Reunion-Verächter mögen widersprechen, aber finden Bands wieder zusammen, die in ihrem ersten Leben kein Bein auf den Boden bekamen, kommt dabei oft reizvolle Musik herum, die einerseits von Altersweisheit zeugt, andererseits aber auch kraftvollen Zug nach vorn hat, da die Protagonisten ihren Hunger während der wilden Jahre nie stillen konnten.
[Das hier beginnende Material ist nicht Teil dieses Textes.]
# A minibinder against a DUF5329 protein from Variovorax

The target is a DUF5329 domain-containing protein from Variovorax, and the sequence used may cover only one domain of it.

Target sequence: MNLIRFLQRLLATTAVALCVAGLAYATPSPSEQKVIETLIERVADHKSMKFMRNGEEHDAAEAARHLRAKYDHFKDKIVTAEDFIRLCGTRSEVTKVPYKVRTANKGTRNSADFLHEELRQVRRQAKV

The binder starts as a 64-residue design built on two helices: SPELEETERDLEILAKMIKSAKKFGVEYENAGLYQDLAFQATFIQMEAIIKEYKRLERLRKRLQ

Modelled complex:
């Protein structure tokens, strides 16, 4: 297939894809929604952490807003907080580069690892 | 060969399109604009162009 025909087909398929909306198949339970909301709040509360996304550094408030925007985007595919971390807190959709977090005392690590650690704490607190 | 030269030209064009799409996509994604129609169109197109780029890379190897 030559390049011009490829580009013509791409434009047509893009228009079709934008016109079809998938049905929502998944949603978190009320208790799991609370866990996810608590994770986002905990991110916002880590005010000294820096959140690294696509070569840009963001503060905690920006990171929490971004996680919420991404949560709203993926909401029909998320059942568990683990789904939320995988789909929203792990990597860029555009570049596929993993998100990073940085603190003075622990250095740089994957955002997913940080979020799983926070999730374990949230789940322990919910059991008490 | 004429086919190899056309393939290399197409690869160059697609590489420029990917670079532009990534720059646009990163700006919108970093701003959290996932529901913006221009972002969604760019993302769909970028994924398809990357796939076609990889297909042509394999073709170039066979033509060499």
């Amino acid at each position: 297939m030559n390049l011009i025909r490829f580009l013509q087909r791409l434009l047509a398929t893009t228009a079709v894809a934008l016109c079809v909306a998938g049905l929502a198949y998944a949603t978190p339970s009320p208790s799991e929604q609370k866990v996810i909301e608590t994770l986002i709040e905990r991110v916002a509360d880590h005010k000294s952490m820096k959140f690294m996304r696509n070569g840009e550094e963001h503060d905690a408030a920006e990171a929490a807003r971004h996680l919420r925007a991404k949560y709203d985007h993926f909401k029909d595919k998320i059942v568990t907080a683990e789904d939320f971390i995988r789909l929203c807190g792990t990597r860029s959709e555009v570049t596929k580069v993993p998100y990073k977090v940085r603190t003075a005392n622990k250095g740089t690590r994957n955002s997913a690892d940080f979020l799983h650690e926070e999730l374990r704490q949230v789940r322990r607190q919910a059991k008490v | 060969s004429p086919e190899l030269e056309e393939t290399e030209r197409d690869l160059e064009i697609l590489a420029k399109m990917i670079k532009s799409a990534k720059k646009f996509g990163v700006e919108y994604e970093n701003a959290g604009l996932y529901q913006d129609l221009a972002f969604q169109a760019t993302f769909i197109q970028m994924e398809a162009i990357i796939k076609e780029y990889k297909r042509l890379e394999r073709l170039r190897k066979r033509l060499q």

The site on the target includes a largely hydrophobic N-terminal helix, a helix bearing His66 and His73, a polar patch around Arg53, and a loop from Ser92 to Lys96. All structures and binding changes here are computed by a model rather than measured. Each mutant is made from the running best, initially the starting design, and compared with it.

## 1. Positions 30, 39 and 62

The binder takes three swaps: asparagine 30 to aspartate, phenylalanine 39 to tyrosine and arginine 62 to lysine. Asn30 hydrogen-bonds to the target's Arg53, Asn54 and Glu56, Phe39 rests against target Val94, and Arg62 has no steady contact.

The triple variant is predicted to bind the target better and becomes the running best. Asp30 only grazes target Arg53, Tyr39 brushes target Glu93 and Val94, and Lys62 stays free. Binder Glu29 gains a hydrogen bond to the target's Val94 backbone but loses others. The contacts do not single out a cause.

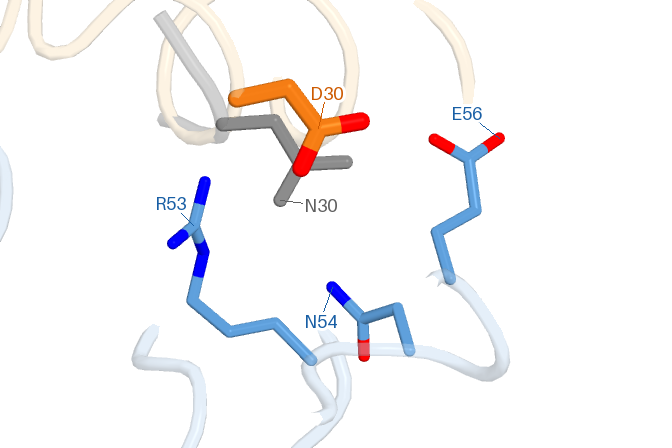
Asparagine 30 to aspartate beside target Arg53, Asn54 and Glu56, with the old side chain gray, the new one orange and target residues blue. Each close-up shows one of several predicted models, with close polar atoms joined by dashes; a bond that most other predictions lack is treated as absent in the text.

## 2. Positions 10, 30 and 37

MY VICTIM (zwischendurch BAD PRESS) sind eine solche Fußnote im Geschichtsbuch des kalifornischen Metal, und das Comeback „13“ ist eine überraschend ansprechende Platte geworden.
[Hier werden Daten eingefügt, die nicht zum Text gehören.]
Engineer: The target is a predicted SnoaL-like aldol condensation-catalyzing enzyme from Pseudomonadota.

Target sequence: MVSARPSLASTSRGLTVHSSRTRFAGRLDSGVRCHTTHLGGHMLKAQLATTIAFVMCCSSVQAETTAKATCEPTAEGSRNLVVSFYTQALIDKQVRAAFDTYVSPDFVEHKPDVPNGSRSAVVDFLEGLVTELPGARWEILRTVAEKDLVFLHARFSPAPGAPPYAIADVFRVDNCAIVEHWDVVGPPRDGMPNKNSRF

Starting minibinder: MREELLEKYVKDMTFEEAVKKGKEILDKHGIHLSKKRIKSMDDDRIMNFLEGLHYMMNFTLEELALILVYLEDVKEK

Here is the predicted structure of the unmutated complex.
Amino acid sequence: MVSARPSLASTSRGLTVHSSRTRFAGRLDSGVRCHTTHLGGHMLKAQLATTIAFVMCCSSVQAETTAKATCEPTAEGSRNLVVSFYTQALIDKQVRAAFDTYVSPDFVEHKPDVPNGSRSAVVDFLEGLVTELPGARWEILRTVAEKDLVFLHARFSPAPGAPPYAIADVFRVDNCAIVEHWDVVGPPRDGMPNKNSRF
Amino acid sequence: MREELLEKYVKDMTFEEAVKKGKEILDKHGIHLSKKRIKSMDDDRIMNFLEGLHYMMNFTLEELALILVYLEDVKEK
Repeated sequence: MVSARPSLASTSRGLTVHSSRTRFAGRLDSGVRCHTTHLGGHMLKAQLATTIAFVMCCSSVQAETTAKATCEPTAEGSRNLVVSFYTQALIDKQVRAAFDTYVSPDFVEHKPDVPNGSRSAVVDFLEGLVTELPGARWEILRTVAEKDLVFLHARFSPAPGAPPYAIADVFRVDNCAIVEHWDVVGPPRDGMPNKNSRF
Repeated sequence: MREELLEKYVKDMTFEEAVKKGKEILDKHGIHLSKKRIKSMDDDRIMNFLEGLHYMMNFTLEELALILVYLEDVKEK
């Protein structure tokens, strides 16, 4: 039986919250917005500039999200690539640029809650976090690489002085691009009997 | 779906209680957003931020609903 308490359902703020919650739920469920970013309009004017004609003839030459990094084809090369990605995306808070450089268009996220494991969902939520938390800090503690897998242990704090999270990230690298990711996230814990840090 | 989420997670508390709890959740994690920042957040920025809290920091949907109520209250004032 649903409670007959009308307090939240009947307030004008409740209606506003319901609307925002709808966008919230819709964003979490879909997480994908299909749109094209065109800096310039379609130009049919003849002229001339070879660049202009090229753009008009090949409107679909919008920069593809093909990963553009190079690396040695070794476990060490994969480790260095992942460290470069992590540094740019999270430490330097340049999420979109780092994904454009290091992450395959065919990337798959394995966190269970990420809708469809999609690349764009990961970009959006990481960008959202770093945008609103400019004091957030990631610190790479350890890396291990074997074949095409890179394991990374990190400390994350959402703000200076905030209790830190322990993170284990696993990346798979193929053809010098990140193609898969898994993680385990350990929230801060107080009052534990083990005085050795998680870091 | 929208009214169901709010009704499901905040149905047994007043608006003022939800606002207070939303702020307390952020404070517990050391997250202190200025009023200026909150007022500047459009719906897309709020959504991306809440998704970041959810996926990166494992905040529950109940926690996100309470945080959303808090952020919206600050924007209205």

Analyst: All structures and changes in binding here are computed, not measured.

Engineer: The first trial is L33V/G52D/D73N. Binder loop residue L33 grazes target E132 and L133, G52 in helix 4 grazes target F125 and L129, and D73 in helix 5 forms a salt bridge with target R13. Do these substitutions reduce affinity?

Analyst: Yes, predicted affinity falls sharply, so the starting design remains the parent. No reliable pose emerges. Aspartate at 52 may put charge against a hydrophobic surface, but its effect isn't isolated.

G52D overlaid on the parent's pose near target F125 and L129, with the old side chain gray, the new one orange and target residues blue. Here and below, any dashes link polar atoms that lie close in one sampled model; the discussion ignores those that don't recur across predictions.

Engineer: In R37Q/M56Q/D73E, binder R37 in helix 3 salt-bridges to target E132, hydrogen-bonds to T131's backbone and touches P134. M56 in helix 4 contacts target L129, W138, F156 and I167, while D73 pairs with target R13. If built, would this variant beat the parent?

Nein, die Jungs spielen ihrer Herkunft und Carstensens Mitgliedschaft bei WARNING SF zum Trotz keinen Thrash, sondern Rock an der Schwelle zum Metal unter Wahrung der klassischen Werte: ausgefeiltes Handwerk, melodischer Gesang und Songwriting als dreieiniger Mittelpunkt. Insgesamt fällt die Musik von MY VICTIM schleppend und immerzu leicht melancholisch aus, was Assoziationen zu „feineren“ Alterna-Recken wie ALICE IN CHAINS („Wake Me“, „For Randy“) oder SOUNDGARDEN („Heroes Or Enemies“, „This Bitter Pill“) nach sich zieht.
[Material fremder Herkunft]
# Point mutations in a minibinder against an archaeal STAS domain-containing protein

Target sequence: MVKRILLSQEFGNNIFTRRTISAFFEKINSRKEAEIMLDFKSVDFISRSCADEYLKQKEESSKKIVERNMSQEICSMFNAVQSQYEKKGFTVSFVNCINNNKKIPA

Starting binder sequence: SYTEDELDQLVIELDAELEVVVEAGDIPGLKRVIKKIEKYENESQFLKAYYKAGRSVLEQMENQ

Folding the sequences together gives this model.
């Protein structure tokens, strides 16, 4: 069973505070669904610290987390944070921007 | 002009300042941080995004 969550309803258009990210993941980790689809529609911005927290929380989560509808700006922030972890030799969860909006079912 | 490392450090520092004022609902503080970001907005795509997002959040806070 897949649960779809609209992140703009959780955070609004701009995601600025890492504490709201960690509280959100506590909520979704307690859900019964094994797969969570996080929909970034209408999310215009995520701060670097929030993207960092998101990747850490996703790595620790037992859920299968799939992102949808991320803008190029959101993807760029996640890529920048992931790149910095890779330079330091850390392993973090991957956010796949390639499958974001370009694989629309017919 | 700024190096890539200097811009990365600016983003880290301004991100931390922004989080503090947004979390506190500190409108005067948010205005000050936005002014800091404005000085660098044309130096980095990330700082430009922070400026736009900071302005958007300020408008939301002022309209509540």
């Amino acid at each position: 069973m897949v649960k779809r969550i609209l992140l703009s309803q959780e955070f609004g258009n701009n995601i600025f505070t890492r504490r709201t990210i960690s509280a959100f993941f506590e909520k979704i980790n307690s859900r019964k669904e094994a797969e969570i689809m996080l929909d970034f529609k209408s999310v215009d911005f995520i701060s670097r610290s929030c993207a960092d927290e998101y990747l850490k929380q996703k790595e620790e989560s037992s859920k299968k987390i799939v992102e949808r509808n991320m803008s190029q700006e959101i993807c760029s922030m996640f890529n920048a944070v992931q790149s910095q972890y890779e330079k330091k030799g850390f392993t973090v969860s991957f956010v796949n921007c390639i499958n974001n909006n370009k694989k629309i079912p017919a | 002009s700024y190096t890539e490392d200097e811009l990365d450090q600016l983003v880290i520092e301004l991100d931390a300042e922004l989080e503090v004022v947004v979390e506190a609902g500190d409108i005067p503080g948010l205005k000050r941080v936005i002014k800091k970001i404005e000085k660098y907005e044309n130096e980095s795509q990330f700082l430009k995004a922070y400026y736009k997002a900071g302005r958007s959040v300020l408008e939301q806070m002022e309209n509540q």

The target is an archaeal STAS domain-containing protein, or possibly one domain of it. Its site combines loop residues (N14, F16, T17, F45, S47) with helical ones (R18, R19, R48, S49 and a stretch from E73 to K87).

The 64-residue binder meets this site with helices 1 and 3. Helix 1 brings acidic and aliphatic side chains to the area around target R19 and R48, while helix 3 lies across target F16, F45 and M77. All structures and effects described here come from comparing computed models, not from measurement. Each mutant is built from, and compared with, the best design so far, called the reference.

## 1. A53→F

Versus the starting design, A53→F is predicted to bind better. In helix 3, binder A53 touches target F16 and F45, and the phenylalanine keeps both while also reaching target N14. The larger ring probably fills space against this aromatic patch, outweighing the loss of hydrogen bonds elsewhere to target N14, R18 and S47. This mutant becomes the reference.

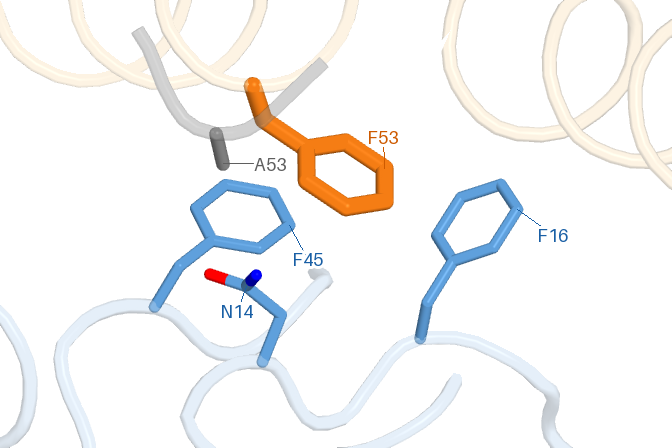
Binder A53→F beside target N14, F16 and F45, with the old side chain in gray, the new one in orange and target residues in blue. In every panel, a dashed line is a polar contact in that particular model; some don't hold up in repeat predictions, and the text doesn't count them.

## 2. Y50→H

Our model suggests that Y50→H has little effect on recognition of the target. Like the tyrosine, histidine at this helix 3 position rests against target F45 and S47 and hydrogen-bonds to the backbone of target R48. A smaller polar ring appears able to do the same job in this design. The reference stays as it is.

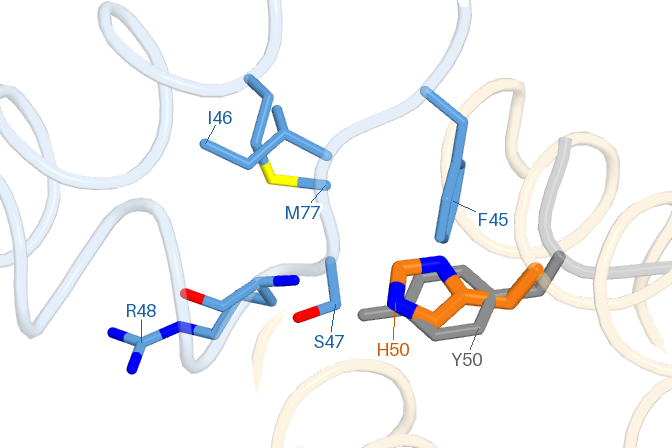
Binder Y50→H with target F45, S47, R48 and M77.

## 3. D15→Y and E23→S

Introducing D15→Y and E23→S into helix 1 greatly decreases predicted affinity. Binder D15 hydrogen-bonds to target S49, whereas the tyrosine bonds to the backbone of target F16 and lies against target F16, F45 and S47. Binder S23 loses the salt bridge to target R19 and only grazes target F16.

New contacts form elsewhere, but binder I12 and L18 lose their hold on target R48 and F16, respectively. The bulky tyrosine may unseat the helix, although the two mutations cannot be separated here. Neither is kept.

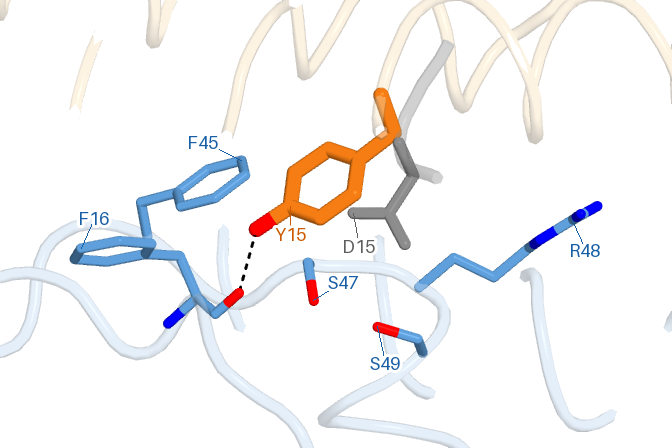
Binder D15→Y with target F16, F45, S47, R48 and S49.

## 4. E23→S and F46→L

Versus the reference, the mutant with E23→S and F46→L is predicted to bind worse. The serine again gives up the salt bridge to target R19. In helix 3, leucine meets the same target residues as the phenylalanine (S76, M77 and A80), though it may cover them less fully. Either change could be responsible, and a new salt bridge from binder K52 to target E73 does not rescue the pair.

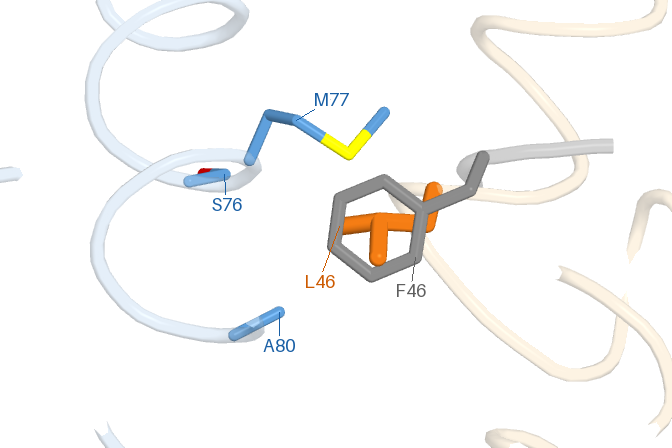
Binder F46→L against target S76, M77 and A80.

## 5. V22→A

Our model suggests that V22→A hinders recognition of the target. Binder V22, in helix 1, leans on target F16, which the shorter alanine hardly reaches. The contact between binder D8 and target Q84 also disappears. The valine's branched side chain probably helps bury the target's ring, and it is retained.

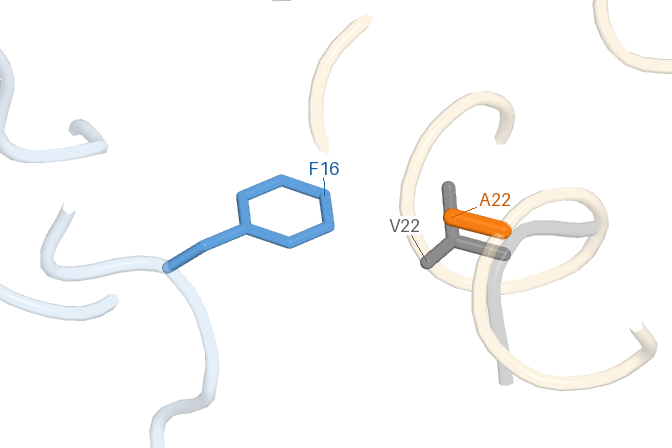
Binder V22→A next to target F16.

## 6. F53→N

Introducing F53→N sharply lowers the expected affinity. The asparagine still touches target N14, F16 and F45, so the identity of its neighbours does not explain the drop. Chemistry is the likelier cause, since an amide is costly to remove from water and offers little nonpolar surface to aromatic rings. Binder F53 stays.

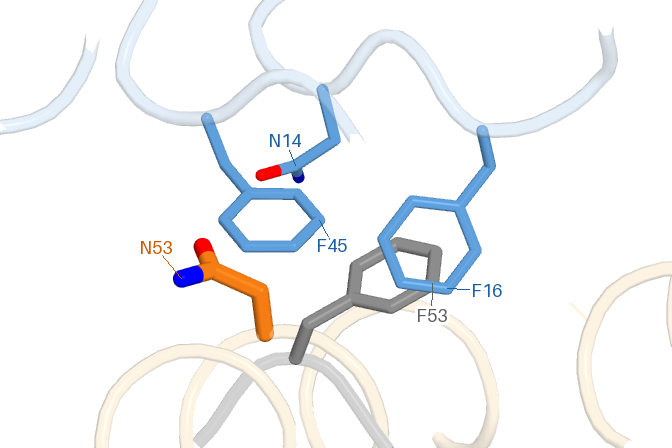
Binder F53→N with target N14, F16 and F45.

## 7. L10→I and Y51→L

Mit „Ashes To Ashes“ lehnen sich die Herren aus der Bay Area an die späteren FAITH NO MORE an und verschränken diese auf überzeugende Weise mit einem AOR-kompatiblen Refrain sowie zugleich finsteren Untertönen, was ihnen erst einmal jemand nachmachen muss. „Wake Me“ fällt hinterher ähnlich unfassbar, aber stimmig aus: durchsetzt von Akustikgitarre einer- und einem modern stockenden Groove andererseits, trefflich eingelocht schließlich durch den sehnsuchtsvollen Refrain. „Days Gone“, „Burning Life“ und „Hopeless“ sowie der Rauswerfer „Into Eternity“ drücken wie METAL CHURCH zu Hochzeiten, auch weil der Gesang gleichsam gefühl- wie kraftvoll ausfallen kann und die Rhythmusgruppe dynamisch pumpt.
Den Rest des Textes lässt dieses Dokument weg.